Pelosi on the Spot Over Trump Pact On Mexico Trade

This article is from the archive of The New York Sun before the launch of its new website in 2022. The Sun has neither altered nor updated such articles but will seek to correct any errors, mis-categorizations or other problems introduced during transfer.

The New York Sun

MEXICO CITY — Can Speaker Pelosi afford to President Trump a victory as the country enters a presidential election year? Can she afford not to? Those are the questions here after the House Ways and Means chairman, Richard Neal, told reporters Wednesday that the time is now for finishing a new North American trade pact currently stuck “on the 2½ yard line.”

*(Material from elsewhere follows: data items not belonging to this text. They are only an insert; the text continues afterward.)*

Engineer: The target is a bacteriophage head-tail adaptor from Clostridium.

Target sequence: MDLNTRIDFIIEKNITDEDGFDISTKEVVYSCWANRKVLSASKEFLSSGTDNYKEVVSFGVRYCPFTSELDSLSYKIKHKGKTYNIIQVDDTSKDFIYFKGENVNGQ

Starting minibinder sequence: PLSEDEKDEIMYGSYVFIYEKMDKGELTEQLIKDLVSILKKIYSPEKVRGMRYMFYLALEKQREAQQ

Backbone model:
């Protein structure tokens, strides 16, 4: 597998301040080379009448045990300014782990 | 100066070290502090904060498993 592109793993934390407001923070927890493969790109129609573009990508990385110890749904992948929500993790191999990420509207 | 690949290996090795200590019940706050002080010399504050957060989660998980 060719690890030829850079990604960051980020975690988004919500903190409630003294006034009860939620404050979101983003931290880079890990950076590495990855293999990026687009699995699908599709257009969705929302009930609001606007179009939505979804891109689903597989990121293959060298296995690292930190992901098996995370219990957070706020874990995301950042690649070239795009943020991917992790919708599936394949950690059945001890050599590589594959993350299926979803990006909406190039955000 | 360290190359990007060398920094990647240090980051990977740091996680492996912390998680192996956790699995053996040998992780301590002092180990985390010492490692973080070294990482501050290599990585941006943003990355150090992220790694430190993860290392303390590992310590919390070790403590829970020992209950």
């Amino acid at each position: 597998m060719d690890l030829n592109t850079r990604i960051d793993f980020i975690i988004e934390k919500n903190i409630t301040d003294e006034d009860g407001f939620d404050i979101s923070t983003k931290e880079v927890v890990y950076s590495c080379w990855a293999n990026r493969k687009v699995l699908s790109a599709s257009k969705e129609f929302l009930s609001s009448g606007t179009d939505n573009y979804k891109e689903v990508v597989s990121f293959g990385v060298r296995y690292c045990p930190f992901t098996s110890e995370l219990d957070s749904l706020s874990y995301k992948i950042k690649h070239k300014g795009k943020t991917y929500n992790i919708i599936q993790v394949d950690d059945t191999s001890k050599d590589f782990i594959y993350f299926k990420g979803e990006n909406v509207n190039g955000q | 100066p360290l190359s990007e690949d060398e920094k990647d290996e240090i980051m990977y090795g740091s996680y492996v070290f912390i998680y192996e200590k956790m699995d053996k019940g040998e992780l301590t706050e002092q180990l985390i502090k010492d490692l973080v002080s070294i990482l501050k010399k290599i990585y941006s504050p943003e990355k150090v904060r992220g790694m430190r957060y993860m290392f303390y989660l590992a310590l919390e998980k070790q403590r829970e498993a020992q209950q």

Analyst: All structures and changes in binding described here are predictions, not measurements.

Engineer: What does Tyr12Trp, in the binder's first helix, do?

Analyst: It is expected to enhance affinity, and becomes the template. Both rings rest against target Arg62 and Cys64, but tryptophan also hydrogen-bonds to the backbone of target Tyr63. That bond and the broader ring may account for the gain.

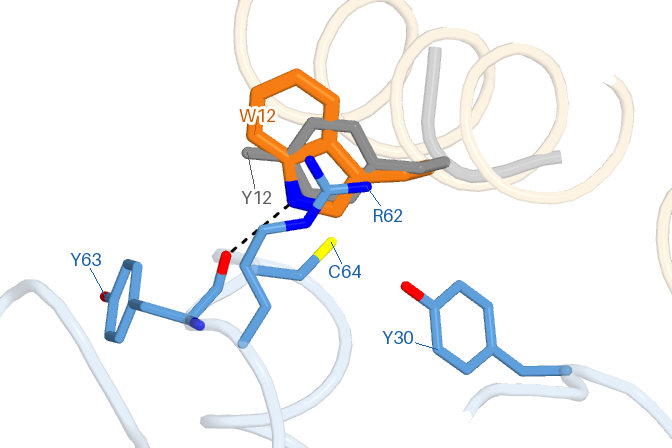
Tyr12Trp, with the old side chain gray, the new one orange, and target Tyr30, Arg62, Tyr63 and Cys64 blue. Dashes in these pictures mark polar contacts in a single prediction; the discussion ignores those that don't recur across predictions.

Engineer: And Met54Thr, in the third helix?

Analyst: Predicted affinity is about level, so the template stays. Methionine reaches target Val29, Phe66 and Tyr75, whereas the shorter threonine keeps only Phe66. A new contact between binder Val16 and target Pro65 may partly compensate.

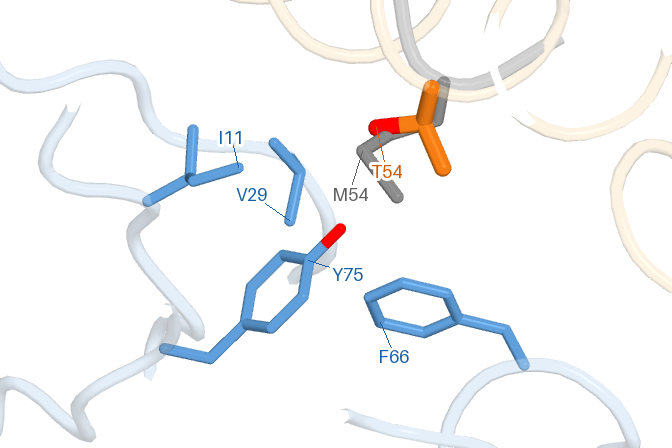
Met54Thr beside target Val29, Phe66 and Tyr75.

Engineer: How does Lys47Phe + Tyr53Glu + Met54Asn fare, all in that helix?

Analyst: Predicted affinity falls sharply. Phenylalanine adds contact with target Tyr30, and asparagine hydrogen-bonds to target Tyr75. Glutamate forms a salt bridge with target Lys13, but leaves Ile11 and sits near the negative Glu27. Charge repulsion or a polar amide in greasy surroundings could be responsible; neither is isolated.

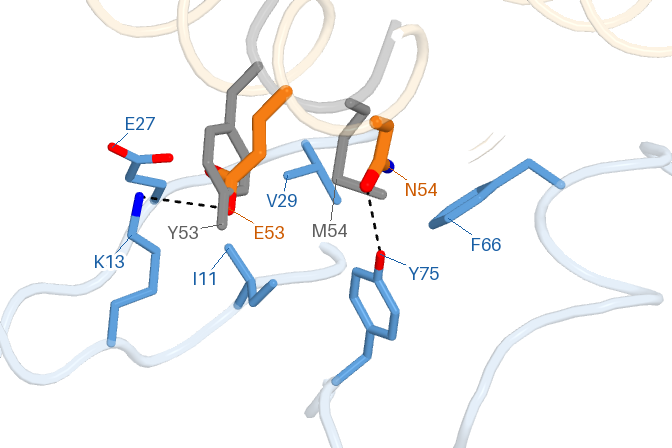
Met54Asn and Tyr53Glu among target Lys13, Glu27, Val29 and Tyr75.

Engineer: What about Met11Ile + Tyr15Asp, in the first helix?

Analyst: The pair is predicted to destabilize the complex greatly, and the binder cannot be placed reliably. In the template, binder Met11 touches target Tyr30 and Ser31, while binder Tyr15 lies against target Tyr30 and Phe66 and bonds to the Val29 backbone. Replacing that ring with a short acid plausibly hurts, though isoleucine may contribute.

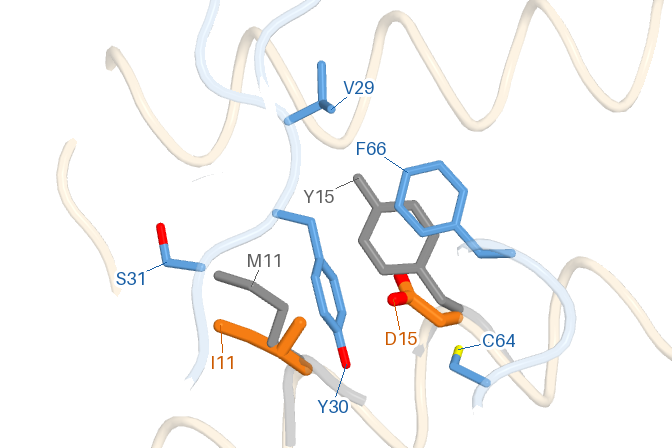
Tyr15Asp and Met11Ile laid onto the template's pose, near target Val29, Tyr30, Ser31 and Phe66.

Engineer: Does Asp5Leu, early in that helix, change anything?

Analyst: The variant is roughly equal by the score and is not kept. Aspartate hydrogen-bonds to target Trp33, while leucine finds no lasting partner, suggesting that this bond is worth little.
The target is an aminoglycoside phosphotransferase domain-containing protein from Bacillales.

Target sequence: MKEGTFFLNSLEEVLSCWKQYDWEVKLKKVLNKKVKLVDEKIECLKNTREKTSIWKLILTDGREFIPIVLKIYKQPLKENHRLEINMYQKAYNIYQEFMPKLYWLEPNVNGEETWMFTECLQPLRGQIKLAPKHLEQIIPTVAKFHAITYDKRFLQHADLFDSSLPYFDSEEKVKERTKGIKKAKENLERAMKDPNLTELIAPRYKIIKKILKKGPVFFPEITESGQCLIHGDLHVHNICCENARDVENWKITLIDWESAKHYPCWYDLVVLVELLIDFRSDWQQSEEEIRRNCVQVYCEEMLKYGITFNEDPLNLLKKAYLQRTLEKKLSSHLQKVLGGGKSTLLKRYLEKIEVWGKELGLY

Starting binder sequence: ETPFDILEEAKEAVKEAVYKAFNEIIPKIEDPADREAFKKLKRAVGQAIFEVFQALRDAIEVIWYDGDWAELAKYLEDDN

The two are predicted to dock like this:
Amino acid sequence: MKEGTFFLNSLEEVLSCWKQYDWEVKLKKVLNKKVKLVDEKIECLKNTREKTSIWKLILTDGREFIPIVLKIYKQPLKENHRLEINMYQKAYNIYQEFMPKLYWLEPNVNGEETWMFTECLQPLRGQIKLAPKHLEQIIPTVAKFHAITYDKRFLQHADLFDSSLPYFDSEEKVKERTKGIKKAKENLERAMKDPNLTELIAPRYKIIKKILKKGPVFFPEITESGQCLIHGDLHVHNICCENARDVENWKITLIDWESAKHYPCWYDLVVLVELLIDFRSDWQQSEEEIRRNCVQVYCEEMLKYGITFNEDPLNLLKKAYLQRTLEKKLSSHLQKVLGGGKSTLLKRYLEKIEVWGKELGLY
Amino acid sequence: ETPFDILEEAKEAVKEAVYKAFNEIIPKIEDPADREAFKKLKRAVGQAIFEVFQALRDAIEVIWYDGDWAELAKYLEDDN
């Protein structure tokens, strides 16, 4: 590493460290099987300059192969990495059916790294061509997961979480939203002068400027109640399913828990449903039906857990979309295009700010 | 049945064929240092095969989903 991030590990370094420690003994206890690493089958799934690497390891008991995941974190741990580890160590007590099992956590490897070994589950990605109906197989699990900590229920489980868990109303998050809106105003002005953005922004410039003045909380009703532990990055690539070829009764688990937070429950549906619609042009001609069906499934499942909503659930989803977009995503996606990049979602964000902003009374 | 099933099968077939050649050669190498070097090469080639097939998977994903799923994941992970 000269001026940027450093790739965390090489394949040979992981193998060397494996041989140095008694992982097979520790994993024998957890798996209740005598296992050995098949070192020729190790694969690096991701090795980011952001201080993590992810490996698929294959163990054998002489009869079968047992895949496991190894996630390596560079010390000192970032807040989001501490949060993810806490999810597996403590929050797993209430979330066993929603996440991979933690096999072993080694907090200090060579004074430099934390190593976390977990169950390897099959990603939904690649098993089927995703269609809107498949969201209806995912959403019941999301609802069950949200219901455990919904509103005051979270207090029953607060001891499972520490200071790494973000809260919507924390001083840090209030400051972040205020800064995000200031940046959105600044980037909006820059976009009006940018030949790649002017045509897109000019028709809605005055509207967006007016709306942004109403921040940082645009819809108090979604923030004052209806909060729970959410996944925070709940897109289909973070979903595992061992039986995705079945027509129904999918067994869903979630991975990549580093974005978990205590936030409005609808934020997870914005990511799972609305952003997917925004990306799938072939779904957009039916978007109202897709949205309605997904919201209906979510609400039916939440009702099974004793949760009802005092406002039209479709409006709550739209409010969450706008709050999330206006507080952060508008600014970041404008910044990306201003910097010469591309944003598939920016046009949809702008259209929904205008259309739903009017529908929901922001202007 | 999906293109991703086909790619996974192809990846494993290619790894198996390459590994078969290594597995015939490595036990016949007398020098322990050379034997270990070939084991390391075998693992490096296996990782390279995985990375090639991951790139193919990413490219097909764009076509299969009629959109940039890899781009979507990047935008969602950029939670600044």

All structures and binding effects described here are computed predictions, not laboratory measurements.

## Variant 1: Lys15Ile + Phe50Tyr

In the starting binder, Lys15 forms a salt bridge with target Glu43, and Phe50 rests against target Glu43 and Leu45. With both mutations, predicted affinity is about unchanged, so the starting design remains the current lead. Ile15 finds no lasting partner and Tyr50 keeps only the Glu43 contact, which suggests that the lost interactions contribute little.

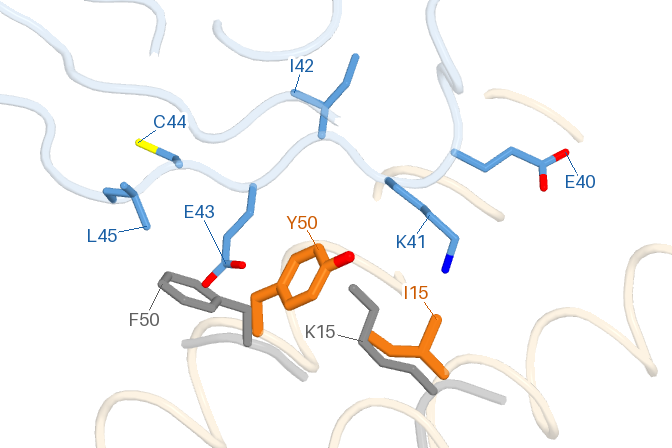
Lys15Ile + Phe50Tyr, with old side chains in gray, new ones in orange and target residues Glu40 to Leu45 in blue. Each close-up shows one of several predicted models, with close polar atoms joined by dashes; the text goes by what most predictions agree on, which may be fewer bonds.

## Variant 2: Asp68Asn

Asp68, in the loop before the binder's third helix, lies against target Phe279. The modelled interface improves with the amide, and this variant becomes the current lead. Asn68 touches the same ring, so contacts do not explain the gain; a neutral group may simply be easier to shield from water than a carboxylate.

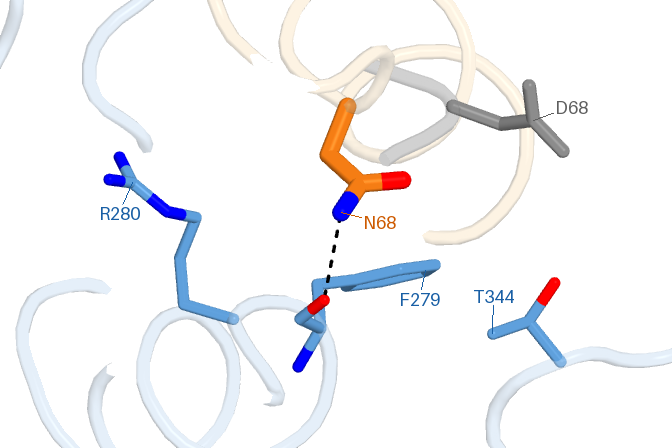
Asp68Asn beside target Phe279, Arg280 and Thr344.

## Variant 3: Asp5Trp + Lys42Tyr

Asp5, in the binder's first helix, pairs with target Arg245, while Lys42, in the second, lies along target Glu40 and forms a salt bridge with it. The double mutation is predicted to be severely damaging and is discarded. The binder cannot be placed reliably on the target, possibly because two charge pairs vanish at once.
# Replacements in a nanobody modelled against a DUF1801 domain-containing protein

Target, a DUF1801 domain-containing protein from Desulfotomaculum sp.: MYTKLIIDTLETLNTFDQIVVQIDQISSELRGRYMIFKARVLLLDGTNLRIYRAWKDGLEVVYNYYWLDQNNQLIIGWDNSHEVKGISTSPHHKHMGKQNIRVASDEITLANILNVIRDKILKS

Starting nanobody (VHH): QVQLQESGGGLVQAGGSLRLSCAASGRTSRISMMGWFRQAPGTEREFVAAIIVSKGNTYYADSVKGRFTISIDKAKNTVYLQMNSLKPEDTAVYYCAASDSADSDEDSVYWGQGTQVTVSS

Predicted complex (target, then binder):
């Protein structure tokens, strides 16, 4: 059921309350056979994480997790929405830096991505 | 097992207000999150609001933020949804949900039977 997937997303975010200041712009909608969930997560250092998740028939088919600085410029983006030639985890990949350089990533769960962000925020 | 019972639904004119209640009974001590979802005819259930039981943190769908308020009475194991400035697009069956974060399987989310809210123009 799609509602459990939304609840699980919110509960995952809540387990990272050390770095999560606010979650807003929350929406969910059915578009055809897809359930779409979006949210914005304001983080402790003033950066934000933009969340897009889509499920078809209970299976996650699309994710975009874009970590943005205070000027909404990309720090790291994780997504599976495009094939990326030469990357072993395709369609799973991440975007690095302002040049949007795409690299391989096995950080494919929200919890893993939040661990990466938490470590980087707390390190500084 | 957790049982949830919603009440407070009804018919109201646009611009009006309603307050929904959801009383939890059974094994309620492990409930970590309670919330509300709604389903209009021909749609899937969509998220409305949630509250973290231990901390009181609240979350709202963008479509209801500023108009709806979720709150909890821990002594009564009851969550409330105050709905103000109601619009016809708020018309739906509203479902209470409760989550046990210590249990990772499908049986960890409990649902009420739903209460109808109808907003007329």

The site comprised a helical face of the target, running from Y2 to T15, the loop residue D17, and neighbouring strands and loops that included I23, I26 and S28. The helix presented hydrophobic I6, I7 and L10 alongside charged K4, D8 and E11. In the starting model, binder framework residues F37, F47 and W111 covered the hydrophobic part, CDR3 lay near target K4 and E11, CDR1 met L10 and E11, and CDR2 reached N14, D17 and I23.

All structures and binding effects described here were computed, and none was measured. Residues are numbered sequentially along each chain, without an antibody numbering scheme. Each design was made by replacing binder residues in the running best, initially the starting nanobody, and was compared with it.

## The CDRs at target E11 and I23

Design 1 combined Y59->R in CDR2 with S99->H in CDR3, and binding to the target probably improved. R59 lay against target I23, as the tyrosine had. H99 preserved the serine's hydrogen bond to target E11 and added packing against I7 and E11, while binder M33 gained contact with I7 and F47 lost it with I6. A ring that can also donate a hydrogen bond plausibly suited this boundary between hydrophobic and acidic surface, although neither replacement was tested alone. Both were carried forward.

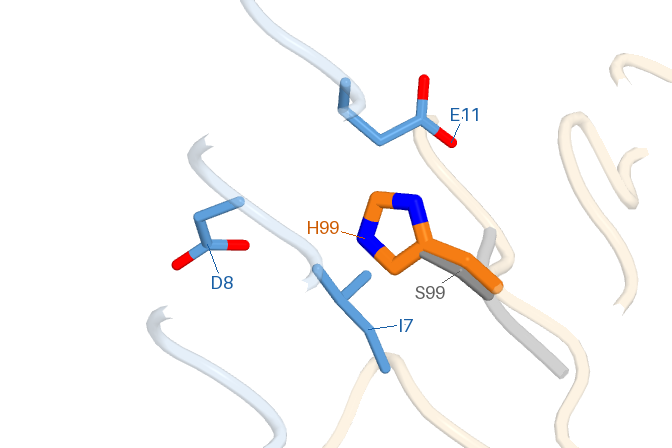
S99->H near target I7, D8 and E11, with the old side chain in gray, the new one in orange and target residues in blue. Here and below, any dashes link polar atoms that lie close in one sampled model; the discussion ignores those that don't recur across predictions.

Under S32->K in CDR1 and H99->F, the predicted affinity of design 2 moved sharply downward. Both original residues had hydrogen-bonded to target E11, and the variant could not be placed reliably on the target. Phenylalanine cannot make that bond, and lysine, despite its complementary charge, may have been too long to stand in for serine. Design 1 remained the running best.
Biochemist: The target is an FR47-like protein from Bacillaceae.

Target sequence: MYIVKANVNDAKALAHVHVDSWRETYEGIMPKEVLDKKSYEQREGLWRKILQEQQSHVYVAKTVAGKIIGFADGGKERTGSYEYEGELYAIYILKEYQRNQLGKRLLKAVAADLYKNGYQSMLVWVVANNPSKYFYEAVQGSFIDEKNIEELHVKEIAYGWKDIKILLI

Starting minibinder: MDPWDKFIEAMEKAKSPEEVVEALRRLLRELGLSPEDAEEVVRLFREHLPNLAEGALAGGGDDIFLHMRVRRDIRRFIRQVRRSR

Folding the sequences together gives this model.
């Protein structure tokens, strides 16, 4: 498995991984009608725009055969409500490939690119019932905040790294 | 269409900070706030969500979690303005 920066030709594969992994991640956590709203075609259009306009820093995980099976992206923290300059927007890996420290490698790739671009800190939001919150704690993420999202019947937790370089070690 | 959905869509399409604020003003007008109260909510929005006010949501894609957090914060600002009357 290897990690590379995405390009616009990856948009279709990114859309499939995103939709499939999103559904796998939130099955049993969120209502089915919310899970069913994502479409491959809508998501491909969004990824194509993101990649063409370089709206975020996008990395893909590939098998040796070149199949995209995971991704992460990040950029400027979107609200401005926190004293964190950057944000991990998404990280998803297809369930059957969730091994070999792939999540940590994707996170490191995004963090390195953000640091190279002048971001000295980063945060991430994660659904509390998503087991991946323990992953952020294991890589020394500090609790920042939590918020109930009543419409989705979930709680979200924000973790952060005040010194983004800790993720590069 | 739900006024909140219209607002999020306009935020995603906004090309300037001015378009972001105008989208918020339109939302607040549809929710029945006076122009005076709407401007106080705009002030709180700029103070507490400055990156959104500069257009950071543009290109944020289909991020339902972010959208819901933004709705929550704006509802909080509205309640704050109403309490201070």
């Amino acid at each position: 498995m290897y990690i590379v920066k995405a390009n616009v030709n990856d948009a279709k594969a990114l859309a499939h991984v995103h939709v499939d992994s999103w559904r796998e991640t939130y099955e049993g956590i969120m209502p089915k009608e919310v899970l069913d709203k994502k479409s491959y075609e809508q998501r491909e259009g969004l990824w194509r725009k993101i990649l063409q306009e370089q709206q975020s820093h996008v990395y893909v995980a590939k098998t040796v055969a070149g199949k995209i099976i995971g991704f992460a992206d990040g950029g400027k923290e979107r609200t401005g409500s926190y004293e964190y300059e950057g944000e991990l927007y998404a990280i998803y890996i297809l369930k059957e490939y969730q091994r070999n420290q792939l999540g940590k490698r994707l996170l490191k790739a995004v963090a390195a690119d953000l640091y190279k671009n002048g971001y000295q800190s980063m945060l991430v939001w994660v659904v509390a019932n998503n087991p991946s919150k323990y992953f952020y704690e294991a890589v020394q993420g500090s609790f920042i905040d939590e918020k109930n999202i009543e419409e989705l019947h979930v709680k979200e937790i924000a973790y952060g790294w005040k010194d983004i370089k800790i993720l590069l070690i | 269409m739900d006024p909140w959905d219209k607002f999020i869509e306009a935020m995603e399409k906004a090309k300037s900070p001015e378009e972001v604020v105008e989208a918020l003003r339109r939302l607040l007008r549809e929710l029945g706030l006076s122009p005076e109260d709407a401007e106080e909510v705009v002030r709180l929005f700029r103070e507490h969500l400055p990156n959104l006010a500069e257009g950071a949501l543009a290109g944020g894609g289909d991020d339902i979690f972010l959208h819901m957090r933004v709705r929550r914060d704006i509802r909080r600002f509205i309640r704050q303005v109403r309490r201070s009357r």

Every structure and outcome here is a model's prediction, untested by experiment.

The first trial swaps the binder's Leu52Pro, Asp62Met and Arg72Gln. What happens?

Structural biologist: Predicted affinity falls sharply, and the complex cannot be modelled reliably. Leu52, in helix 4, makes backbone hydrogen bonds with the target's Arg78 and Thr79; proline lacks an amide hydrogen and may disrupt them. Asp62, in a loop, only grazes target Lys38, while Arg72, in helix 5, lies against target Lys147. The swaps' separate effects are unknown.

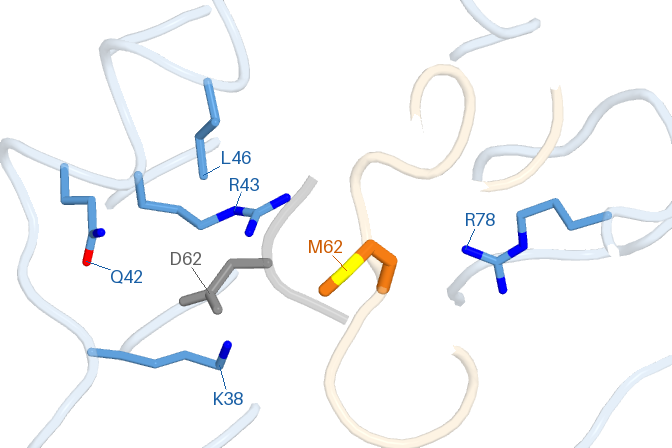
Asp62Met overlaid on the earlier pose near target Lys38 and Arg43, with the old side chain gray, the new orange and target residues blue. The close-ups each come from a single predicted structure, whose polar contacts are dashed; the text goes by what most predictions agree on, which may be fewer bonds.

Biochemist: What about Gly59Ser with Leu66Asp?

Can Mrs. Pelosi, currently swept up in the impeachment riptide, defy her trade union supporters? Can she risk losing party voters that see benefits in the deal the United States, Mexico and Canada signed a year ago?

To date, Democrats have played it all too safe. Arguing she can walk (impeach) and chew gum (legislate) at the same time, Ms. Pelosi managed to push the United States Mexico Canada Agreement to the back burner of the daily news frenzy and delay a ratification vote that she knows will pass with a handsome majority. Now she risks more than leading a “do nothing Congress.” The continent’s economy is at stake.

In a letter last month, President Lopez Obrador begged Mrs. Pelosi to schedule a vote that would start USMCA’s ratification. “It’s in the interest of the three peoples, the three nations, that this deal is approved,” he said.

AMLO, as the leftist president is widely known here, blames uncertainty surrounding the pact (and, by inference, Mrs. Pelosi’s delays) for Mexico’s no-growth economy. The hope here is that were America to ratify USMCA, commerce and foreign investments will pour in, ending the country’s economic stagnation.

Those hopes may be overblown. “The Mexican business sector is convinced that lack of foreign investment is due to the United States Congress’s failure to ratify USMCA,” says one Mexico City-based consultant, Andres Rozental. “In truth,“ he says, ”lack of investment is due to internal issues.”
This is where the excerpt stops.